What you have to do
With pictures left out, output exactly the lines of the listing below from the line that has "P11A+K12V, with the" to the line that has "Computed backbone of", both lines kept.

--- Data shown Enclosed Below ---

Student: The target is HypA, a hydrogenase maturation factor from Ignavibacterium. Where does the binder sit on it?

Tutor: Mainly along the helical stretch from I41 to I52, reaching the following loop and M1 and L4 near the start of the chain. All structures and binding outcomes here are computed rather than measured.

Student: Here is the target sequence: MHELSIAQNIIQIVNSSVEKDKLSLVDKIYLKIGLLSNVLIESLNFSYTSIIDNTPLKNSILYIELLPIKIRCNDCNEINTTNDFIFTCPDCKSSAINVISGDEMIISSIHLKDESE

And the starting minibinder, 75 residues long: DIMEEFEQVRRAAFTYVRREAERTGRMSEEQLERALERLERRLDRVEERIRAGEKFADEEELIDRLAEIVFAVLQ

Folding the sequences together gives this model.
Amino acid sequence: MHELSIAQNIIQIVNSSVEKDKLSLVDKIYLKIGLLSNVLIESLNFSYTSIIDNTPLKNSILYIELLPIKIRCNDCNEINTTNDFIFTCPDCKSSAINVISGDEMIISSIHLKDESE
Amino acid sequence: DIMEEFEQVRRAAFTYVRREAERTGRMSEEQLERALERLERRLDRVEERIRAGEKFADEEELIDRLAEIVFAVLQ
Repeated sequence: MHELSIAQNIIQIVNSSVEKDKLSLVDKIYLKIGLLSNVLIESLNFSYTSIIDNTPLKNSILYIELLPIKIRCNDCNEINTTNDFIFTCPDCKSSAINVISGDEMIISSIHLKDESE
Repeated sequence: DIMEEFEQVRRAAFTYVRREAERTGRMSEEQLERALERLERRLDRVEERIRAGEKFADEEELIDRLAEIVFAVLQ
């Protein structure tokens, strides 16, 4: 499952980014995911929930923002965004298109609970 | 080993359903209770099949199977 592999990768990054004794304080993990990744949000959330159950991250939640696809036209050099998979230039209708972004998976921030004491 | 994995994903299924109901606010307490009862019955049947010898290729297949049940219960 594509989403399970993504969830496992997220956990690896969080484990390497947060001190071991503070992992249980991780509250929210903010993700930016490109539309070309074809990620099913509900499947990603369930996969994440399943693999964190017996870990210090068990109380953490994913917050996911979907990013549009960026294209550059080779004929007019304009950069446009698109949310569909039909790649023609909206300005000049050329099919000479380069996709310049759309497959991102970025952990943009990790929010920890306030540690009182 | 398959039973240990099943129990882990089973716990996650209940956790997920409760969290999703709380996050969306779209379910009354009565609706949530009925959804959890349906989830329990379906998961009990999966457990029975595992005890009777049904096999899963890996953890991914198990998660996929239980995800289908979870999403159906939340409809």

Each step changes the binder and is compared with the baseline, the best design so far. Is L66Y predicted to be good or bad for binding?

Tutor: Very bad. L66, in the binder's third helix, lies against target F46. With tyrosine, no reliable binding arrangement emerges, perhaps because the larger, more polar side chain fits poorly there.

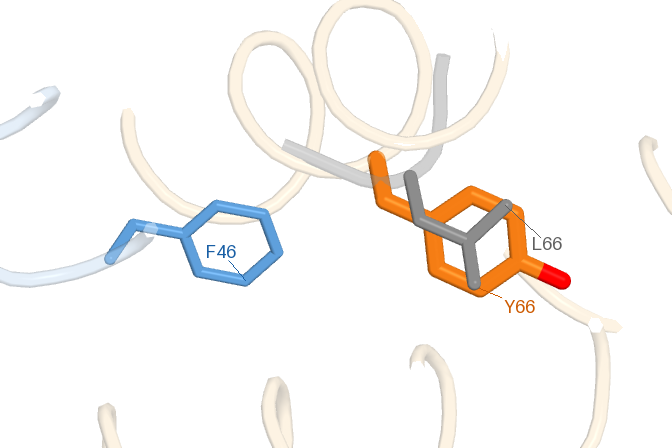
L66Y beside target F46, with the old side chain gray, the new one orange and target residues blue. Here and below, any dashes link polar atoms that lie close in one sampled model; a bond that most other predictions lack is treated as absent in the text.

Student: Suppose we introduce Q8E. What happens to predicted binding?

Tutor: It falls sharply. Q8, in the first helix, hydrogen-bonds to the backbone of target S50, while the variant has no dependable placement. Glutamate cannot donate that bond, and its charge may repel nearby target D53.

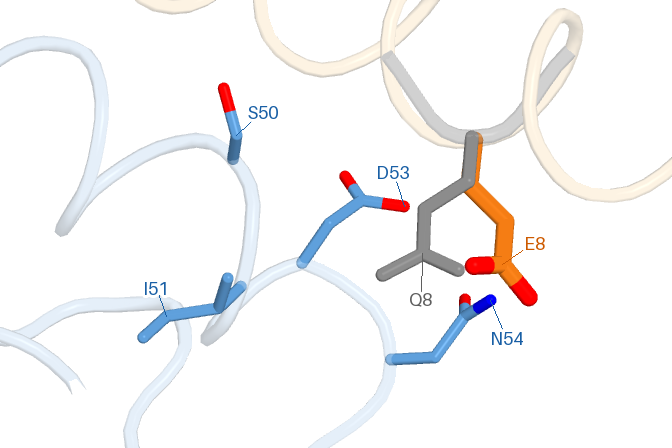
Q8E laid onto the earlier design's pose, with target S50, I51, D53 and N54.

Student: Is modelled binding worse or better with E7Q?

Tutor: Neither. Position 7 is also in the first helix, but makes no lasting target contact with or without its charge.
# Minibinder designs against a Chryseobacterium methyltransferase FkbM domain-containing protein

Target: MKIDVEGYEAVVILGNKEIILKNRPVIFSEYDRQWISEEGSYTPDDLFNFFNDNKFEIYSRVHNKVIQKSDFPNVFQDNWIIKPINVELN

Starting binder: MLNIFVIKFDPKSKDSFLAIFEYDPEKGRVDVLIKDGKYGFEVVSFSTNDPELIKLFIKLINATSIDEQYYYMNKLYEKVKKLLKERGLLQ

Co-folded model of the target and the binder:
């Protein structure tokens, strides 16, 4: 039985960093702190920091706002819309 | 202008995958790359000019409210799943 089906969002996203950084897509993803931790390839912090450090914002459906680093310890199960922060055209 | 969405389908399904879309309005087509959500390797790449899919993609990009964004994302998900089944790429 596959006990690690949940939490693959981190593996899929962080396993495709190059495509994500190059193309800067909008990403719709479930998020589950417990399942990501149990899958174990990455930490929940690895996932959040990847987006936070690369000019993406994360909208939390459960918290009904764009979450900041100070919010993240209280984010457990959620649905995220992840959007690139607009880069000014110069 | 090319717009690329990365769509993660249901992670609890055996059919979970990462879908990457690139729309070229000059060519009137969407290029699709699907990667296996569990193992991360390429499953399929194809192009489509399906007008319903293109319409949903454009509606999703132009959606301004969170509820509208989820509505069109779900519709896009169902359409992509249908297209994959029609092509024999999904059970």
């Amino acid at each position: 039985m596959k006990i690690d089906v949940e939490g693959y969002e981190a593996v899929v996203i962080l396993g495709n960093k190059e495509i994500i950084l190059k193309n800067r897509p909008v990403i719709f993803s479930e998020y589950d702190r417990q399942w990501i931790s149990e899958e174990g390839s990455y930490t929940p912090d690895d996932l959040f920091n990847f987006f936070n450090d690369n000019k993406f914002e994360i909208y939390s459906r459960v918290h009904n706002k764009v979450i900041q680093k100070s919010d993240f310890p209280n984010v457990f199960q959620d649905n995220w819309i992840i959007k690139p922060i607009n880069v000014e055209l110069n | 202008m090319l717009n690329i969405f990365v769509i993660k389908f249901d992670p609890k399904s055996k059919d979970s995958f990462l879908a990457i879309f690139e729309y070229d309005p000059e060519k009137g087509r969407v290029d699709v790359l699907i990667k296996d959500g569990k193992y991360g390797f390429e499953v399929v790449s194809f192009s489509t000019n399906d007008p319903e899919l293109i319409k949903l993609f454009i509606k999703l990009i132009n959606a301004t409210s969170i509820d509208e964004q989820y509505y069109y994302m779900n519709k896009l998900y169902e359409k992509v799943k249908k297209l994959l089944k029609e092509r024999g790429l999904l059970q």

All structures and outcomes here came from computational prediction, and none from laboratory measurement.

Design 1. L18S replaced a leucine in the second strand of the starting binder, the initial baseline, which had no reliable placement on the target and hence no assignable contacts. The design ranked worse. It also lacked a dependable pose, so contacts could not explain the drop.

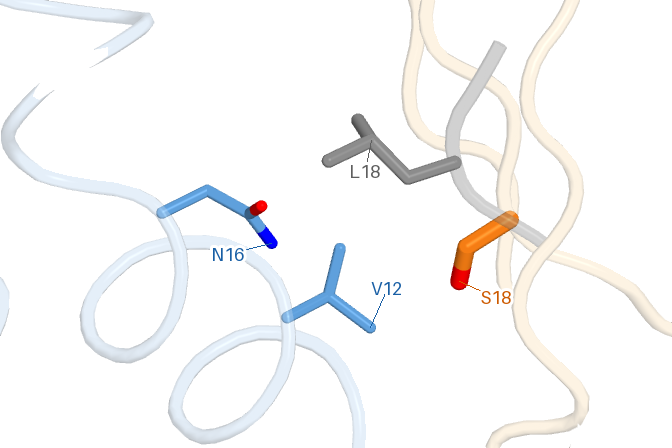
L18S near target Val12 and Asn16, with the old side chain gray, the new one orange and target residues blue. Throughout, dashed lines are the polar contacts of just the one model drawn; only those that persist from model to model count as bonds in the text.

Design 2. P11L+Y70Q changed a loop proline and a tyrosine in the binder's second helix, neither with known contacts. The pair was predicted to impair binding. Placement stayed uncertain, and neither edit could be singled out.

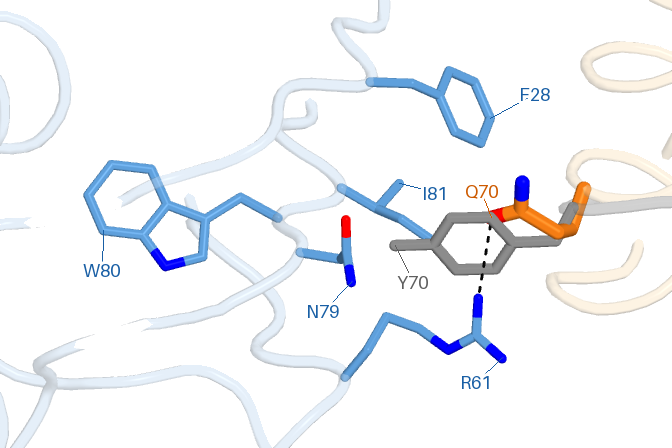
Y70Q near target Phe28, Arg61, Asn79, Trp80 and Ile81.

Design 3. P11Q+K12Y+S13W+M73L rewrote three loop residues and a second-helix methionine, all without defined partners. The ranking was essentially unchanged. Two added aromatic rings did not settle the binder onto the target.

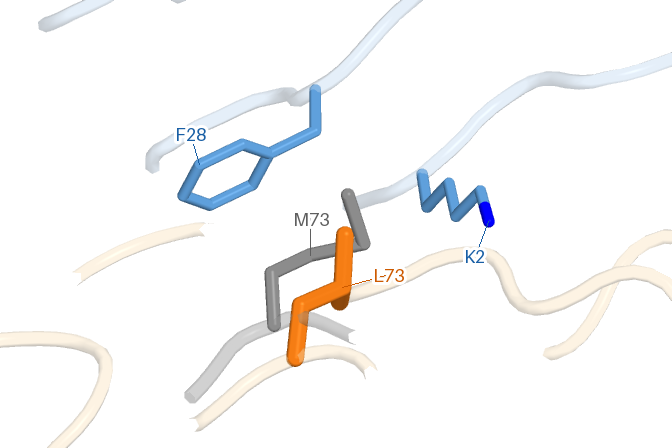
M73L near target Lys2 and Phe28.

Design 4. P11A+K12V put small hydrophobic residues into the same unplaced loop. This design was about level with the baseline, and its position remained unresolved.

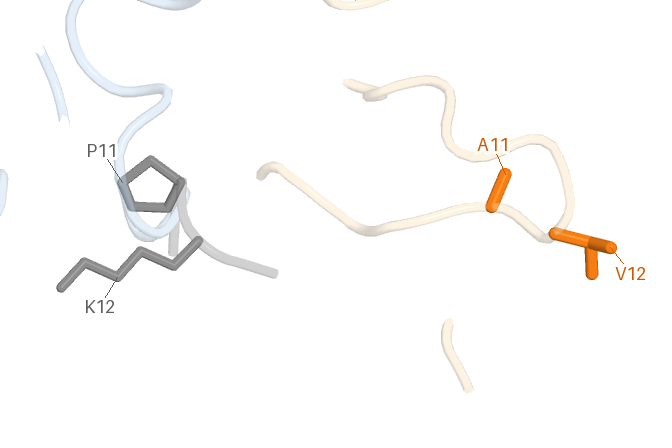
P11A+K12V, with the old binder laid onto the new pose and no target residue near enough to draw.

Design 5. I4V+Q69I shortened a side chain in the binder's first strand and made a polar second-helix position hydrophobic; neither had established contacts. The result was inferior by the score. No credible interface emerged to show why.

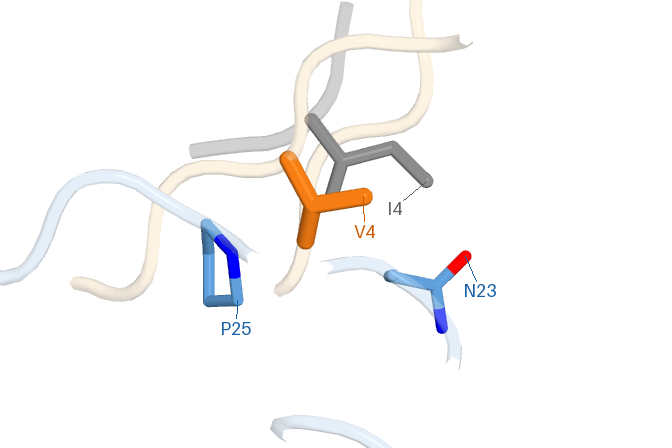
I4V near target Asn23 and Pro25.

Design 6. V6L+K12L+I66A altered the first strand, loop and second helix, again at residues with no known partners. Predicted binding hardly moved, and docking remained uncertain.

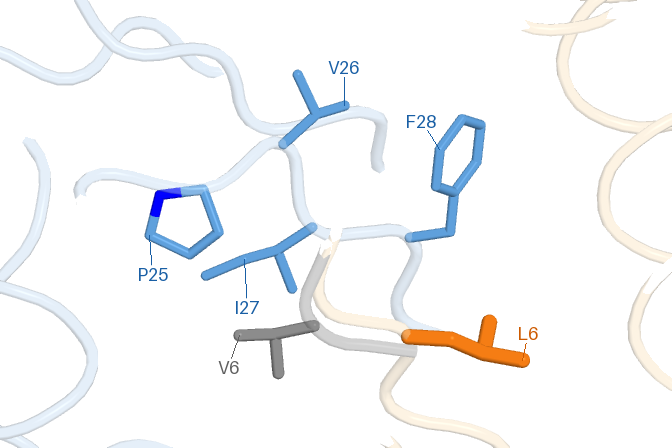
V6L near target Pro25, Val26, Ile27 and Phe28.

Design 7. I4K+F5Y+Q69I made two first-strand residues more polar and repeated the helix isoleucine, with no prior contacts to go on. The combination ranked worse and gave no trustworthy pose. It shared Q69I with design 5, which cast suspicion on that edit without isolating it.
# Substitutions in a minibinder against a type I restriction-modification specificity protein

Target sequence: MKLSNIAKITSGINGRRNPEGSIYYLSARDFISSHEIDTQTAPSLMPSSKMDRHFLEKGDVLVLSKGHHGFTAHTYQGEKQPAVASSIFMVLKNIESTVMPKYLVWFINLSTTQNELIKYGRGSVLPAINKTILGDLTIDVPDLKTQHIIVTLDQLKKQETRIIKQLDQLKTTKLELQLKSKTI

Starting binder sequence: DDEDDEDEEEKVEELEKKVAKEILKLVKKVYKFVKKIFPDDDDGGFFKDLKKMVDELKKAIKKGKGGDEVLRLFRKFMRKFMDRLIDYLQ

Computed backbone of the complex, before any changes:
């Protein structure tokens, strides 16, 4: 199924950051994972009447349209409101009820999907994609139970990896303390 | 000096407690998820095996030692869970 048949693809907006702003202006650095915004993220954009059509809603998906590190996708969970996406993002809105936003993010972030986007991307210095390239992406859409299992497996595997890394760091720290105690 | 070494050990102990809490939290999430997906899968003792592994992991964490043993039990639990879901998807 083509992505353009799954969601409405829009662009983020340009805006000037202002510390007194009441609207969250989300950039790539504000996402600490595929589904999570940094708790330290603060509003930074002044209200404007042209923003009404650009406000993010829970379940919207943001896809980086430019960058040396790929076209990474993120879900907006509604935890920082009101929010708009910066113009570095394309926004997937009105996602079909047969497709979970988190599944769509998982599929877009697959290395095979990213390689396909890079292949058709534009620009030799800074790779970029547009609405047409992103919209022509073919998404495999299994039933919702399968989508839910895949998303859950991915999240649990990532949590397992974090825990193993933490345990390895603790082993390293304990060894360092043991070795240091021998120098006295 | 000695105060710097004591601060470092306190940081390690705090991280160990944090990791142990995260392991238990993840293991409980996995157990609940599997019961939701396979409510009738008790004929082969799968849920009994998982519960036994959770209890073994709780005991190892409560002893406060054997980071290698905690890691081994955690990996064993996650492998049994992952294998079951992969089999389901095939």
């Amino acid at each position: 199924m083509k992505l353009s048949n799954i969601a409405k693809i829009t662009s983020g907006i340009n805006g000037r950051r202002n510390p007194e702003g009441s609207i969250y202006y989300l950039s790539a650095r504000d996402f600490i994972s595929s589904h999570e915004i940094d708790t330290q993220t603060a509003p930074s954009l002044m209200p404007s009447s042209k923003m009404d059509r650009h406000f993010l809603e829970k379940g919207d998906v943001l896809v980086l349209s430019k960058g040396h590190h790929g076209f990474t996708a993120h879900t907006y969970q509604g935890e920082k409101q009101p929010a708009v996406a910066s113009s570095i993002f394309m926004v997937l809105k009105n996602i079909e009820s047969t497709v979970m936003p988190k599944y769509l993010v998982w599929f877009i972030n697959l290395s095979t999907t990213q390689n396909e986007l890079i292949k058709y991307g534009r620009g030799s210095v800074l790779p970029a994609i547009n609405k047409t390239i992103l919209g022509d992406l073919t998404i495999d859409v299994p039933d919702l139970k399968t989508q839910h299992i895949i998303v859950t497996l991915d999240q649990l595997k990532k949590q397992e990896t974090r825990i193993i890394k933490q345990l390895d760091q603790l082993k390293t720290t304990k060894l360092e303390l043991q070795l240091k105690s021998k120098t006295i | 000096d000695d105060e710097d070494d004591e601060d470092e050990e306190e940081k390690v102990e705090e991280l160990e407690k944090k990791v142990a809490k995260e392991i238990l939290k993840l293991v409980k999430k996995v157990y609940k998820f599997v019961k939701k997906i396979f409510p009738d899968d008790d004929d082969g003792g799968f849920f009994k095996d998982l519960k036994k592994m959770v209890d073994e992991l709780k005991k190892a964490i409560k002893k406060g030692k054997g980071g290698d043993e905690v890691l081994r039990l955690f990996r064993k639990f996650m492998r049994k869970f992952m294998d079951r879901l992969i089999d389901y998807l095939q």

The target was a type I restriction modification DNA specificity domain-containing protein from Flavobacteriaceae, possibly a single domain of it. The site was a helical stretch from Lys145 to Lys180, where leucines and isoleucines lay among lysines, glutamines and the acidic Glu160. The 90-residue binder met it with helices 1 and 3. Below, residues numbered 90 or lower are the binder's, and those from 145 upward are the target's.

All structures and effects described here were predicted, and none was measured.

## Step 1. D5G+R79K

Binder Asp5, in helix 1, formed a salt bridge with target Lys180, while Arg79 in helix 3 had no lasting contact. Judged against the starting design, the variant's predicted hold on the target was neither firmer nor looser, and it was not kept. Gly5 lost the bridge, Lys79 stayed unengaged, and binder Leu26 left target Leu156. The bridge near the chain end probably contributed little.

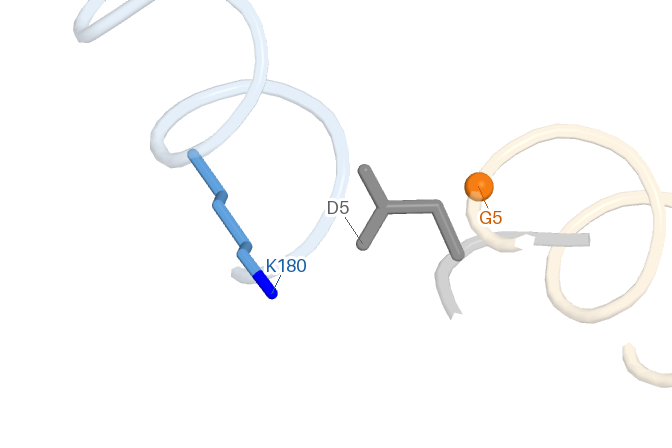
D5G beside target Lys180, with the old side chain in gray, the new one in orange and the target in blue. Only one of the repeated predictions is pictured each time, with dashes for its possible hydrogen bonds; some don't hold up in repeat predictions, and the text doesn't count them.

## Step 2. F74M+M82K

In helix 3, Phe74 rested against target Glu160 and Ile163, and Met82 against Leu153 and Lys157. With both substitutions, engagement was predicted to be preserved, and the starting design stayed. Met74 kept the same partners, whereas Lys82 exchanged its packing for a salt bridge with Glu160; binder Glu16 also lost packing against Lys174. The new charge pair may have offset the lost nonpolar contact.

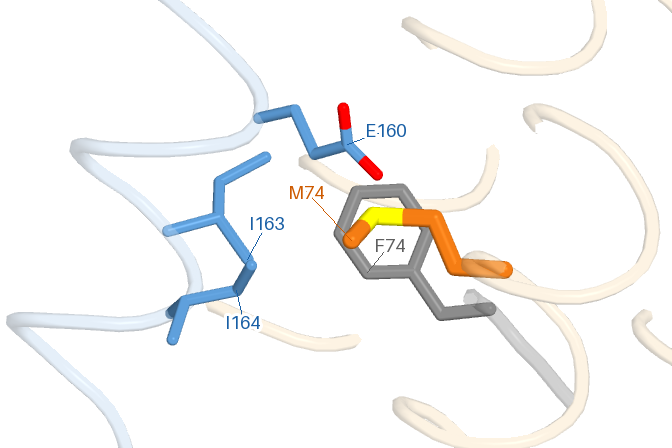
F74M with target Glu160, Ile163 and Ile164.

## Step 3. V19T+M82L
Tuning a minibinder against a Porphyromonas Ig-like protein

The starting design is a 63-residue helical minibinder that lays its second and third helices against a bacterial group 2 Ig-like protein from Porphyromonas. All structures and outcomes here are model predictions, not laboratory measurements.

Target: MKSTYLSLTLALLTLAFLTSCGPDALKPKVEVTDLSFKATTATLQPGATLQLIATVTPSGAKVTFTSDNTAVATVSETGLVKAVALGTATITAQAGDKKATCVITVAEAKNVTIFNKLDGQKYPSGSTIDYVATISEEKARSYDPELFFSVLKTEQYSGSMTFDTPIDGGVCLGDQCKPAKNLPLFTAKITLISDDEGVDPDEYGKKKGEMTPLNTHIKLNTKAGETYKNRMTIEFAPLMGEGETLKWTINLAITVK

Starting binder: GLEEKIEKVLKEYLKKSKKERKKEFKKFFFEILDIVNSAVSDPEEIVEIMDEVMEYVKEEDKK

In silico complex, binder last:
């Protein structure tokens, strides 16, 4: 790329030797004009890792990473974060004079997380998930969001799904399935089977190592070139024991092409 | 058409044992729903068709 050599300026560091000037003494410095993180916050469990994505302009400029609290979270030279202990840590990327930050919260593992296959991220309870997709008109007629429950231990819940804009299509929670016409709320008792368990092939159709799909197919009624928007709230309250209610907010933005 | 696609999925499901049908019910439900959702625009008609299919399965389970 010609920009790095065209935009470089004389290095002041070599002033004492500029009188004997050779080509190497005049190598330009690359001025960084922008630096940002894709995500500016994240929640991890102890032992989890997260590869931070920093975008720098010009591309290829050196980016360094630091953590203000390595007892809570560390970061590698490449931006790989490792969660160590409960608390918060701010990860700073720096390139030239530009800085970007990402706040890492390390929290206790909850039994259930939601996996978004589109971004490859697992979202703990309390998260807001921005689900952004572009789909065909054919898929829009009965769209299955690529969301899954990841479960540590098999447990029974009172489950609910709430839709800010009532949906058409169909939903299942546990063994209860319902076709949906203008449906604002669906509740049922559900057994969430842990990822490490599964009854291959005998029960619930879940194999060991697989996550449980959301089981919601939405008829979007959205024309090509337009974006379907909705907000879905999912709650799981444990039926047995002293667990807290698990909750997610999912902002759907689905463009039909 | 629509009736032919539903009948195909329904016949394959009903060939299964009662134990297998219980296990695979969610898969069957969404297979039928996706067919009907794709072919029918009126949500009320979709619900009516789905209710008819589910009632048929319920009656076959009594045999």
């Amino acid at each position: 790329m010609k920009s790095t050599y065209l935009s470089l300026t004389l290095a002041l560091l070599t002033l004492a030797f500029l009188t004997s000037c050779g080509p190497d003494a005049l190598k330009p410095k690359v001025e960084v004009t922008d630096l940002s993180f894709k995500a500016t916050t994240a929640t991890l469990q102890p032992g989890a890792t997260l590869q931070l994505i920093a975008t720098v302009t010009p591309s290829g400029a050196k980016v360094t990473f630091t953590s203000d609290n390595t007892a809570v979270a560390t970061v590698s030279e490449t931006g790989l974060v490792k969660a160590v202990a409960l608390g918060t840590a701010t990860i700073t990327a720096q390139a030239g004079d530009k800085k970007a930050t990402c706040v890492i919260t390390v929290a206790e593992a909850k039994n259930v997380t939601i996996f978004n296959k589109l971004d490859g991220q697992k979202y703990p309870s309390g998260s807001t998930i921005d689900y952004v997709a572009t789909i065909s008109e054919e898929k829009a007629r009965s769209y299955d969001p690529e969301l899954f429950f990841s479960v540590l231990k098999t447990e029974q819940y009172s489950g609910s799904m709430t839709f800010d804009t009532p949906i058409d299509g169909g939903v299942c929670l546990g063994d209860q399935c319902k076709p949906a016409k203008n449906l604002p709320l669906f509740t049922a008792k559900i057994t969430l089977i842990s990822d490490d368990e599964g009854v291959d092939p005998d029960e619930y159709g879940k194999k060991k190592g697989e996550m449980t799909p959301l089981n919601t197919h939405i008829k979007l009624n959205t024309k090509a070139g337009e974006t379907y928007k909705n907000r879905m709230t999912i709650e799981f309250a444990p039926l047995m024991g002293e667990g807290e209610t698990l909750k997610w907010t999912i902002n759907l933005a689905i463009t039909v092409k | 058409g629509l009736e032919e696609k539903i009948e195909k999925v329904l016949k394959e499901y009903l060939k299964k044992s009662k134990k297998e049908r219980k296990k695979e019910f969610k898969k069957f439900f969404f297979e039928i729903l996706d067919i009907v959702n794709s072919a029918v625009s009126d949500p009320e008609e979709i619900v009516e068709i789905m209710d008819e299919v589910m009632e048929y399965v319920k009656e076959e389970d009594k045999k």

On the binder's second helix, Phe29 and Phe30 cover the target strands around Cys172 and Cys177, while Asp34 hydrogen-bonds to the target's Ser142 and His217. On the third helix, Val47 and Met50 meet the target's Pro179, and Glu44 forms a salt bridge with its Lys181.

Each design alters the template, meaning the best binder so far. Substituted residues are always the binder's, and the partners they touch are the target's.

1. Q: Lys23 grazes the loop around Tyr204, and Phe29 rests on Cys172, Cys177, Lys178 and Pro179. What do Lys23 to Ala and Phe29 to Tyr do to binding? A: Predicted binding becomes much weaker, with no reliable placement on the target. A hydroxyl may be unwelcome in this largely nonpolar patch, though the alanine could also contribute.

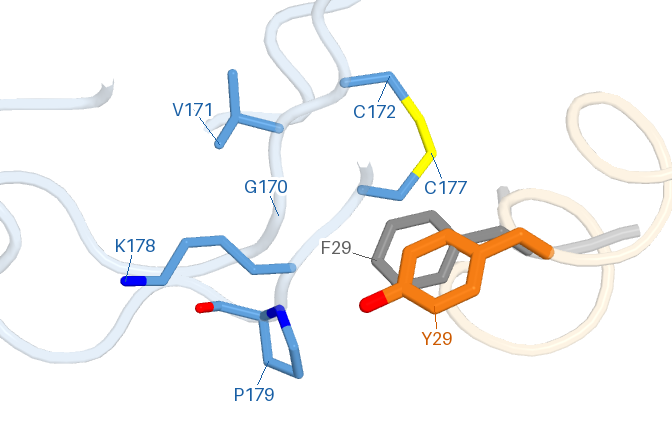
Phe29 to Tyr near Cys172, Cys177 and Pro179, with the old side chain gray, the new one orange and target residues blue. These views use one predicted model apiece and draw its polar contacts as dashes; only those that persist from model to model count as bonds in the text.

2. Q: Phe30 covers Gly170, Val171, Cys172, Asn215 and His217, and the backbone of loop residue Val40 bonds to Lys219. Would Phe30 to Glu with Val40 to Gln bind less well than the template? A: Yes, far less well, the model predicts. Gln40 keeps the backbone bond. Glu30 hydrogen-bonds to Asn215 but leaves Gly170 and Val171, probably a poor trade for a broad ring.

--- End of Enclosed Data shown ---

Reply
P11A+K12V, with the old binder laid onto the new pose and no target residue near enough to draw.

Design 5. I4V+Q69I shortened a side chain in the binder's first strand and made a polar second-helix position hydrophobic; neither had established contacts. The result was inferior by the score. No credible interface emerged to show why.

I4V near target Asn23 and Pro25.

Design 6. V6L+K12L+I66A altered the first strand, loop and second helix, again at residues with no known partners. Predicted binding hardly moved, and docking remained uncertain.

V6L near target Pro25, Val26, Ile27 and Phe28.

Design 7. I4K+F5Y+Q69I made two first-strand residues more polar and repeated the helix isoleucine, with no prior contacts to go on. The combination ranked worse and gave no trustworthy pose. It shared Q69I with design 5, which cast suspicion on that edit without isolating it.
# Substitutions in a minibinder against a type I restriction-modification specificity protein

Target sequence: MKLSNIAKITSGINGRRNPEGSIYYLSARDFISSHEIDTQTAPSLMPSSKMDRHFLEKGDVLVLSKGHHGFTAHTYQGEKQPAVASSIFMVLKNIESTVMPKYLVWFINLSTTQNELIKYGRGSVLPAINKTILGDLTIDVPDLKTQHIIVTLDQLKKQETRIIKQLDQLKTTKLELQLKSKTI

Starting binder sequence: DDEDDEDEEEKVEELEKKVAKEILKLVKKVYKFVKKIFPDDDDGGFFKDLKKMVDELKKAIKKGKGGDEVLRLFRKFMRKFMDRLIDYLQ

Computed backbone of the complex, before any changes:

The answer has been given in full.